◆ WHAT YOU WILL DO:
Leaving out the pictures, reproduce each record exactly and in full.

(Saved entries)
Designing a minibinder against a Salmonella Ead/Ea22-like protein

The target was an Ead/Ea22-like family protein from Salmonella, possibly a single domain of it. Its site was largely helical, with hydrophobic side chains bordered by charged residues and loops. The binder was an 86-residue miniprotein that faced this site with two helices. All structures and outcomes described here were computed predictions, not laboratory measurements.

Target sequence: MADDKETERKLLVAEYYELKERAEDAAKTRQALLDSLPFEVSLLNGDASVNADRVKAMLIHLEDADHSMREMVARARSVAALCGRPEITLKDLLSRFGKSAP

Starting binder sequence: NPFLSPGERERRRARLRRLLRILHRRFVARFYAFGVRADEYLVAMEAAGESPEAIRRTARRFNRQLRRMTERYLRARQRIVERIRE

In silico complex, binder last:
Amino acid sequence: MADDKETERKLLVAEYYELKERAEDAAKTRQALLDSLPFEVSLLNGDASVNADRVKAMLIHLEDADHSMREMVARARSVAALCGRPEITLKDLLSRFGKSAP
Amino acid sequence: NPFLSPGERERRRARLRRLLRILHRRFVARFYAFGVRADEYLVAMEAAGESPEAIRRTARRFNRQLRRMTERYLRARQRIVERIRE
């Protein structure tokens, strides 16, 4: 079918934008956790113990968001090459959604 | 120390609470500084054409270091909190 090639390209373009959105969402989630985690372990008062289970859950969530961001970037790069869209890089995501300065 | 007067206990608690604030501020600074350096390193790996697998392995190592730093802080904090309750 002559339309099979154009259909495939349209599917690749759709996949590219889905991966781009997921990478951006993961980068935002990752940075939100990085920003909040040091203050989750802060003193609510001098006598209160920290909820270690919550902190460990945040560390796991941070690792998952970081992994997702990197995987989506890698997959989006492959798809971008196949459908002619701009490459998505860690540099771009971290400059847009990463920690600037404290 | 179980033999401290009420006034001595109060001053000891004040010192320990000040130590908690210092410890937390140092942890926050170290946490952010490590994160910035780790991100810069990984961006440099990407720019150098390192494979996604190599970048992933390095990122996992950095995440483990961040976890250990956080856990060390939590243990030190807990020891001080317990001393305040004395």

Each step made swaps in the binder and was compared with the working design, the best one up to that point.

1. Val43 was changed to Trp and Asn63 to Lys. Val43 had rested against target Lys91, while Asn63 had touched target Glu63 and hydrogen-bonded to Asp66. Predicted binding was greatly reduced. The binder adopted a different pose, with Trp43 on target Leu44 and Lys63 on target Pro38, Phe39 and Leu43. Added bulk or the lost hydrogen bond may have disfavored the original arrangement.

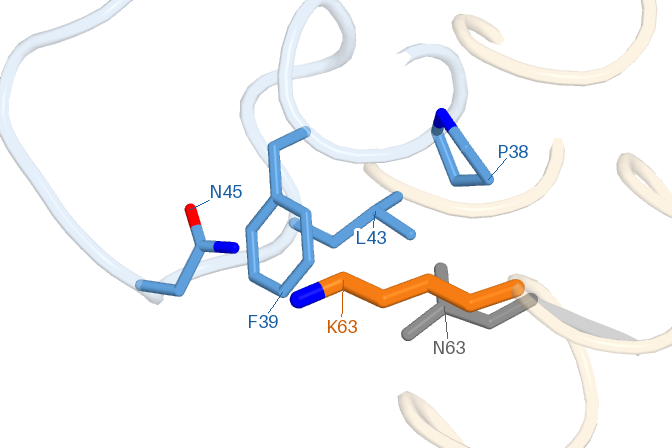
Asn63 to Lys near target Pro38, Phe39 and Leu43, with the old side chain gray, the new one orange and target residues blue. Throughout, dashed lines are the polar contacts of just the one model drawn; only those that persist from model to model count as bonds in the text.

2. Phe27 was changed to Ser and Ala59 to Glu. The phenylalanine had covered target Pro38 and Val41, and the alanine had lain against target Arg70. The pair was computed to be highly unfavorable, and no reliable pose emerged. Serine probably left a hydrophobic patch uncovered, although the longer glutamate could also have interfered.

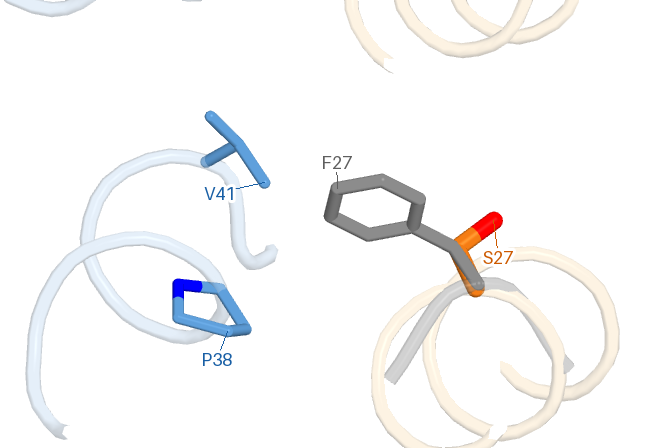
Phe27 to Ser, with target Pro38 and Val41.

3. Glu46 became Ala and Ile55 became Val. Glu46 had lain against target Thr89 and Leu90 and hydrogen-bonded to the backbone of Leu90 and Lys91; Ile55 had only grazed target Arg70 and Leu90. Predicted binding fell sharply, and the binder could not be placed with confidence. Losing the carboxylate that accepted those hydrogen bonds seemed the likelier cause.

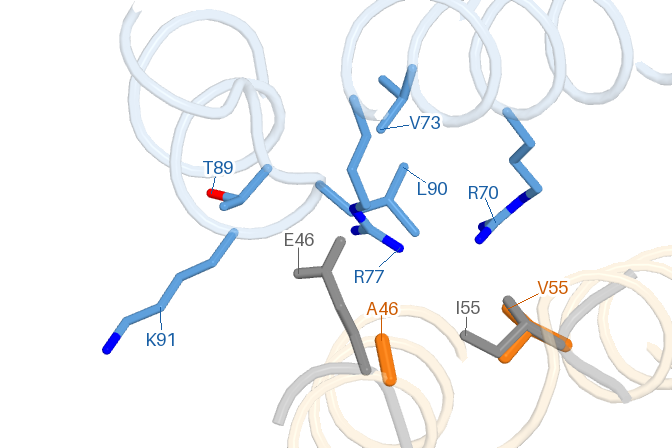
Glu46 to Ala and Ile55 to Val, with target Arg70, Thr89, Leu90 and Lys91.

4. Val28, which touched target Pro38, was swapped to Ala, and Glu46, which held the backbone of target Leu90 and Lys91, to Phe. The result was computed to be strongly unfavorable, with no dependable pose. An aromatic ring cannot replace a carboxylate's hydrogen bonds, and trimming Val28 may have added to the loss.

◆ SOLUTION:
Designing a minibinder against a Salmonella Ead/Ea22-like protein

The target was an Ead/Ea22-like family protein from Salmonella, possibly a single domain of it. Its site was largely helical, with hydrophobic side chains bordered by charged residues and loops. The binder was an 86-residue miniprotein that faced this site with two helices. All structures and outcomes described here were computed predictions, not laboratory measurements.

Target sequence: MADDKETERKLLVAEYYELKERAEDAAKTRQALLDSLPFEVSLLNGDASVNADRVKAMLIHLEDADHSMREMVARARSVAALCGRPEITLKDLLSRFGKSAP

Starting binder sequence: NPFLSPGERERRRARLRRLLRILHRRFVARFYAFGVRADEYLVAMEAAGESPEAIRRTARRFNRQLRRMTERYLRARQRIVERIRE

In silico complex, binder last:
Amino acid sequence: MADDKETERKLLVAEYYELKERAEDAAKTRQALLDSLPFEVSLLNGDASVNADRVKAMLIHLEDADHSMREMVARARSVAALCGRPEITLKDLLSRFGKSAP
Amino acid sequence: NPFLSPGERERRRARLRRLLRILHRRFVARFYAFGVRADEYLVAMEAAGESPEAIRRTARRFNRQLRRMTERYLRARQRIVERIRE
């Protein structure tokens, strides 16, 4: 079918934008956790113990968001090459959604 | 120390609470500084054409270091909190 090639390209373009959105969402989630985690372990008062289970859950969530961001970037790069869209890089995501300065 | 007067206990608690604030501020600074350096390193790996697998392995190592730093802080904090309750 002559339309099979154009259909495939349209599917690749759709996949590219889905991966781009997921990478951006993961980068935002990752940075939100990085920003909040040091203050989750802060003193609510001098006598209160920290909820270690919550902190460990945040560390796991941070690792998952970081992994997702990197995987989506890698997959989006492959798809971008196949459908002619701009490459998505860690540099771009971290400059847009990463920690600037404290 | 179980033999401290009420006034001595109060001053000891004040010192320990000040130590908690210092410890937390140092942890926050170290946490952010490590994160910035780790991100810069990984961006440099990407720019150098390192494979996604190599970048992933390095990122996992950095995440483990961040976890250990956080856990060390939590243990030190807990020891001080317990001393305040004395």

Each step made swaps in the binder and was compared with the working design, the best one up to that point.

1. Val43 was changed to Trp and Asn63 to Lys. Val43 had rested against target Lys91, while Asn63 had touched target Glu63 and hydrogen-bonded to Asp66. Predicted binding was greatly reduced. The binder adopted a different pose, with Trp43 on target Leu44 and Lys63 on target Pro38, Phe39 and Leu43. Added bulk or the lost hydrogen bond may have disfavored the original arrangement.

Asn63 to Lys near target Pro38, Phe39 and Leu43, with the old side chain gray, the new one orange and target residues blue. Throughout, dashed lines are the polar contacts of just the one model drawn; only those that persist from model to model count as bonds in the text.

2. Phe27 was changed to Ser and Ala59 to Glu. The phenylalanine had covered target Pro38 and Val41, and the alanine had lain against target Arg70. The pair was computed to be highly unfavorable, and no reliable pose emerged. Serine probably left a hydrophobic patch uncovered, although the longer glutamate could also have interfered.

Phe27 to Ser, with target Pro38 and Val41.

3. Glu46 became Ala and Ile55 became Val. Glu46 had lain against target Thr89 and Leu90 and hydrogen-bonded to the backbone of Leu90 and Lys91; Ile55 had only grazed target Arg70 and Leu90. Predicted binding fell sharply, and the binder could not be placed with confidence. Losing the carboxylate that accepted those hydrogen bonds seemed the likelier cause.

Glu46 to Ala and Ile55 to Val, with target Arg70, Thr89, Leu90 and Lys91.

4. Val28, which touched target Pro38, was swapped to Ala, and Glu46, which held the backbone of target Leu90 and Lys91, to Phe. The result was computed to be strongly unfavorable, with no dependable pose. An aromatic ring cannot replace a carboxylate's hydrogen bonds, and trimming Val28 may have added to the loss.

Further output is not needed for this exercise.